Set the data down exactly as it stands, and keep its pictures out.
——
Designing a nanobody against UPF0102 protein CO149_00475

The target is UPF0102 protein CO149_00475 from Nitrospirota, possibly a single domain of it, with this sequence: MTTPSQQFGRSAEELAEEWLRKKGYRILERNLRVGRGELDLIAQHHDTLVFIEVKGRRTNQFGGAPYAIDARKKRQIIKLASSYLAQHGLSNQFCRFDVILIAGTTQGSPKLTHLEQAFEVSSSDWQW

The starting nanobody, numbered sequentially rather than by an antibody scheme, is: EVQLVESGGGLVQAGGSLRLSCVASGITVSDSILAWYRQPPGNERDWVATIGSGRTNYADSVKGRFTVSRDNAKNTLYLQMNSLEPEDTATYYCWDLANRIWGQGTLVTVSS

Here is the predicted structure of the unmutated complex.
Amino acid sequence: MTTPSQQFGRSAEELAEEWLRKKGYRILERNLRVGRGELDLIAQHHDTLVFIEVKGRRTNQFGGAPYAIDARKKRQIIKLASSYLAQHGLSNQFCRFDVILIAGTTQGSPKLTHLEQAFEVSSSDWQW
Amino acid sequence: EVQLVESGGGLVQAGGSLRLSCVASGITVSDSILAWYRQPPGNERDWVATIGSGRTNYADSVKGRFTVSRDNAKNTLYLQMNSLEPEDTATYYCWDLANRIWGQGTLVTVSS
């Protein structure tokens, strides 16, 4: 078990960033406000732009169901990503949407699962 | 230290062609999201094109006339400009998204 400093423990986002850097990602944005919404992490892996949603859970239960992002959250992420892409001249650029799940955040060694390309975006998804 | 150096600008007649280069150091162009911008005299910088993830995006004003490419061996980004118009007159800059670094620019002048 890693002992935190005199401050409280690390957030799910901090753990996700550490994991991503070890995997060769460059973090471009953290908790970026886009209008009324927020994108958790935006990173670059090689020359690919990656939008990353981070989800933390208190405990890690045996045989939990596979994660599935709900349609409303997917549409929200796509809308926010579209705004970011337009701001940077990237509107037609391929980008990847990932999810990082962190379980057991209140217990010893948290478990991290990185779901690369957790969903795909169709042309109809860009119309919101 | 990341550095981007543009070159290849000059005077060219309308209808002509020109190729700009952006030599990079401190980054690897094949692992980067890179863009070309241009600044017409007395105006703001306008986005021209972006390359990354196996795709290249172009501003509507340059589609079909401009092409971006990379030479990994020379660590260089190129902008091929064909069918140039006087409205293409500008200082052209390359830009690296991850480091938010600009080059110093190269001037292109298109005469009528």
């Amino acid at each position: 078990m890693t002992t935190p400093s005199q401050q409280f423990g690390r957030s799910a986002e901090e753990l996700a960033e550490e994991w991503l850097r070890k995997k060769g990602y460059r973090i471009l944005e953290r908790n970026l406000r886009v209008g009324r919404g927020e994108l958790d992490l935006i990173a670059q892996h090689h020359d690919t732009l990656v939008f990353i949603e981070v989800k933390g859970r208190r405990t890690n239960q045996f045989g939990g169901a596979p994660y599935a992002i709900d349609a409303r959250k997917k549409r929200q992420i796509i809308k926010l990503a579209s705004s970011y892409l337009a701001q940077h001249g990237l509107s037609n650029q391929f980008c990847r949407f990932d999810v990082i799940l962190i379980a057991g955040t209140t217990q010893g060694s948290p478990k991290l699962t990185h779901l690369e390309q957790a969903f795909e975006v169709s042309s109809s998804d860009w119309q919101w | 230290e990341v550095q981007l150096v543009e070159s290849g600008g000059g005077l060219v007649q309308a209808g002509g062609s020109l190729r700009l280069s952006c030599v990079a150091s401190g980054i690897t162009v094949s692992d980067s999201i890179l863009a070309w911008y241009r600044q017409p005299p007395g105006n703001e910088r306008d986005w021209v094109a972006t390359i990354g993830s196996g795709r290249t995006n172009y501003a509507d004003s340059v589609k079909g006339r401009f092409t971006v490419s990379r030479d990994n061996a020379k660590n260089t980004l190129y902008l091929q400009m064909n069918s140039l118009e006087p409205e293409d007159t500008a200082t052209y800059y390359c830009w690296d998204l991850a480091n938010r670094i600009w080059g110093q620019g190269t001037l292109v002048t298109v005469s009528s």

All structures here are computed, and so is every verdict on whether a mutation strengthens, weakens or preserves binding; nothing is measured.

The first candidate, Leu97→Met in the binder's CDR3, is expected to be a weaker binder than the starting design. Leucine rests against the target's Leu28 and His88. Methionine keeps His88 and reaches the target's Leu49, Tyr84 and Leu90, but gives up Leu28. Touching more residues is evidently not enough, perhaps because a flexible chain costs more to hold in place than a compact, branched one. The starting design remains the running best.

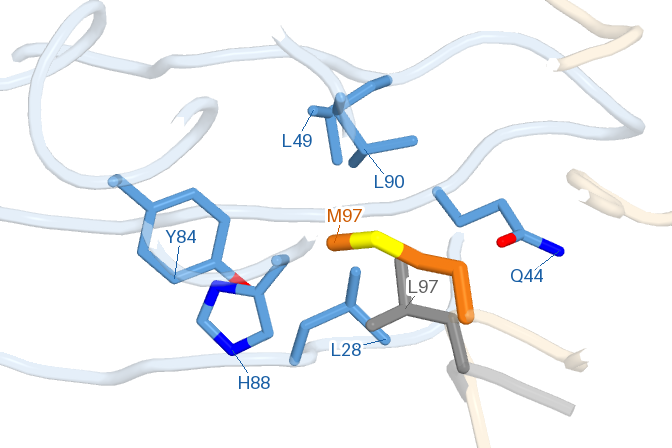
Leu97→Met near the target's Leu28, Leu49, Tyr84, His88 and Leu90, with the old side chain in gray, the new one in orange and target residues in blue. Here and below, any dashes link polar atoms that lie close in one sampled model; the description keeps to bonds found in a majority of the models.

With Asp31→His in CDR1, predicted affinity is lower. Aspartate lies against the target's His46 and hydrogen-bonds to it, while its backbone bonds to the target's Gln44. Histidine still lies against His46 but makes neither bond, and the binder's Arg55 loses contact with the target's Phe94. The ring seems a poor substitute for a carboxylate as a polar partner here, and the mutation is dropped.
——
EXPECTED ANSWER:
Designing a nanobody against UPF0102 protein CO149_00475

The target is UPF0102 protein CO149_00475 from Nitrospirota, possibly a single domain of it, with this sequence: MTTPSQQFGRSAEELAEEWLRKKGYRILERNLRVGRGELDLIAQHHDTLVFIEVKGRRTNQFGGAPYAIDARKKRQIIKLASSYLAQHGLSNQFCRFDVILIAGTTQGSPKLTHLEQAFEVSSSDWQW

The starting nanobody, numbered sequentially rather than by an antibody scheme, is: EVQLVESGGGLVQAGGSLRLSCVASGITVSDSILAWYRQPPGNERDWVATIGSGRTNYADSVKGRFTVSRDNAKNTLYLQMNSLEPEDTATYYCWDLANRIWGQGTLVTVSS

Here is the predicted structure of the unmutated complex.
Amino acid sequence: MTTPSQQFGRSAEELAEEWLRKKGYRILERNLRVGRGELDLIAQHHDTLVFIEVKGRRTNQFGGAPYAIDARKKRQIIKLASSYLAQHGLSNQFCRFDVILIAGTTQGSPKLTHLEQAFEVSSSDWQW
Amino acid sequence: EVQLVESGGGLVQAGGSLRLSCVASGITVSDSILAWYRQPPGNERDWVATIGSGRTNYADSVKGRFTVSRDNAKNTLYLQMNSLEPEDTATYYCWDLANRIWGQGTLVTVSS
């Protein structure tokens, strides 16, 4: 078990960033406000732009169901990503949407699962 | 230290062609999201094109006339400009998204 400093423990986002850097990602944005919404992490892996949603859970239960992002959250992420892409001249650029799940955040060694390309975006998804 | 150096600008007649280069150091162009911008005299910088993830995006004003490419061996980004118009007159800059670094620019002048 890693002992935190005199401050409280690390957030799910901090753990996700550490994991991503070890995997060769460059973090471009953290908790970026886009209008009324927020994108958790935006990173670059090689020359690919990656939008990353981070989800933390208190405990890690045996045989939990596979994660599935709900349609409303997917549409929200796509809308926010579209705004970011337009701001940077990237509107037609391929980008990847990932999810990082962190379980057991209140217990010893948290478990991290990185779901690369957790969903795909169709042309109809860009119309919101 | 990341550095981007543009070159290849000059005077060219309308209808002509020109190729700009952006030599990079401190980054690897094949692992980067890179863009070309241009600044017409007395105006703001306008986005021209972006390359990354196996795709290249172009501003509507340059589609079909401009092409971006990379030479990994020379660590260089190129902008091929064909069918140039006087409205293409500008200082052209390359830009690296991850480091938010600009080059110093190269001037292109298109005469009528």
């Amino acid at each position: 078990m890693t002992t935190p400093s005199q401050q409280f423990g690390r957030s799910a986002e901090e753990l996700a960033e550490e994991w991503l850097r070890k995997k060769g990602y460059r973090i471009l944005e953290r908790n970026l406000r886009v209008g009324r919404g927020e994108l958790d992490l935006i990173a670059q892996h090689h020359d690919t732009l990656v939008f990353i949603e981070v989800k933390g859970r208190r405990t890690n239960q045996f045989g939990g169901a596979p994660y599935a992002i709900d349609a409303r959250k997917k549409r929200q992420i796509i809308k926010l990503a579209s705004s970011y892409l337009a701001q940077h001249g990237l509107s037609n650029q391929f980008c990847r949407f990932d999810v990082i799940l962190i379980a057991g955040t209140t217990q010893g060694s948290p478990k991290l699962t990185h779901l690369e390309q957790a969903f795909e975006v169709s042309s109809s998804d860009w119309q919101w | 230290e990341v550095q981007l150096v543009e070159s290849g600008g000059g005077l060219v007649q309308a209808g002509g062609s020109l190729r700009l280069s952006c030599v990079a150091s401190g980054i690897t162009v094949s692992d980067s999201i890179l863009a070309w911008y241009r600044q017409p005299p007395g105006n703001e910088r306008d986005w021209v094109a972006t390359i990354g993830s196996g795709r290249t995006n172009y501003a509507d004003s340059v589609k079909g006339r401009f092409t971006v490419s990379r030479d990994n061996a020379k660590n260089t980004l190129y902008l091929q400009m064909n069918s140039l118009e006087p409205e293409d007159t500008a200082t052209y800059y390359c830009w690296d998204l991850a480091n938010r670094i600009w080059g110093q620019g190269t001037l292109v002048t298109v005469s009528s």

All structures here are computed, and so is every verdict on whether a mutation strengthens, weakens or preserves binding; nothing is measured.

The first candidate, Leu97→Met in the binder's CDR3, is expected to be a weaker binder than the starting design. Leucine rests against the target's Leu28 and His88. Methionine keeps His88 and reaches the target's Leu49, Tyr84 and Leu90, but gives up Leu28. Touching more residues is evidently not enough, perhaps because a flexible chain costs more to hold in place than a compact, branched one. The starting design remains the running best.

Leu97→Met near the target's Leu28, Leu49, Tyr84, His88 and Leu90, with the old side chain in gray, the new one in orange and target residues in blue. Here and below, any dashes link polar atoms that lie close in one sampled model; the description keeps to bonds found in a majority of the models.

With Asp31→His in CDR1, predicted affinity is lower. Aspartate lies against the target's His46 and hydrogen-bonds to it, while its backbone bonds to the target's Gln44. Histidine still lies against His46 but makes neither bond, and the binder's Arg55 loses contact with the target's Phe94. The ring seems a poor substitute for a carboxylate as a polar partner here, and the mutation is dropped.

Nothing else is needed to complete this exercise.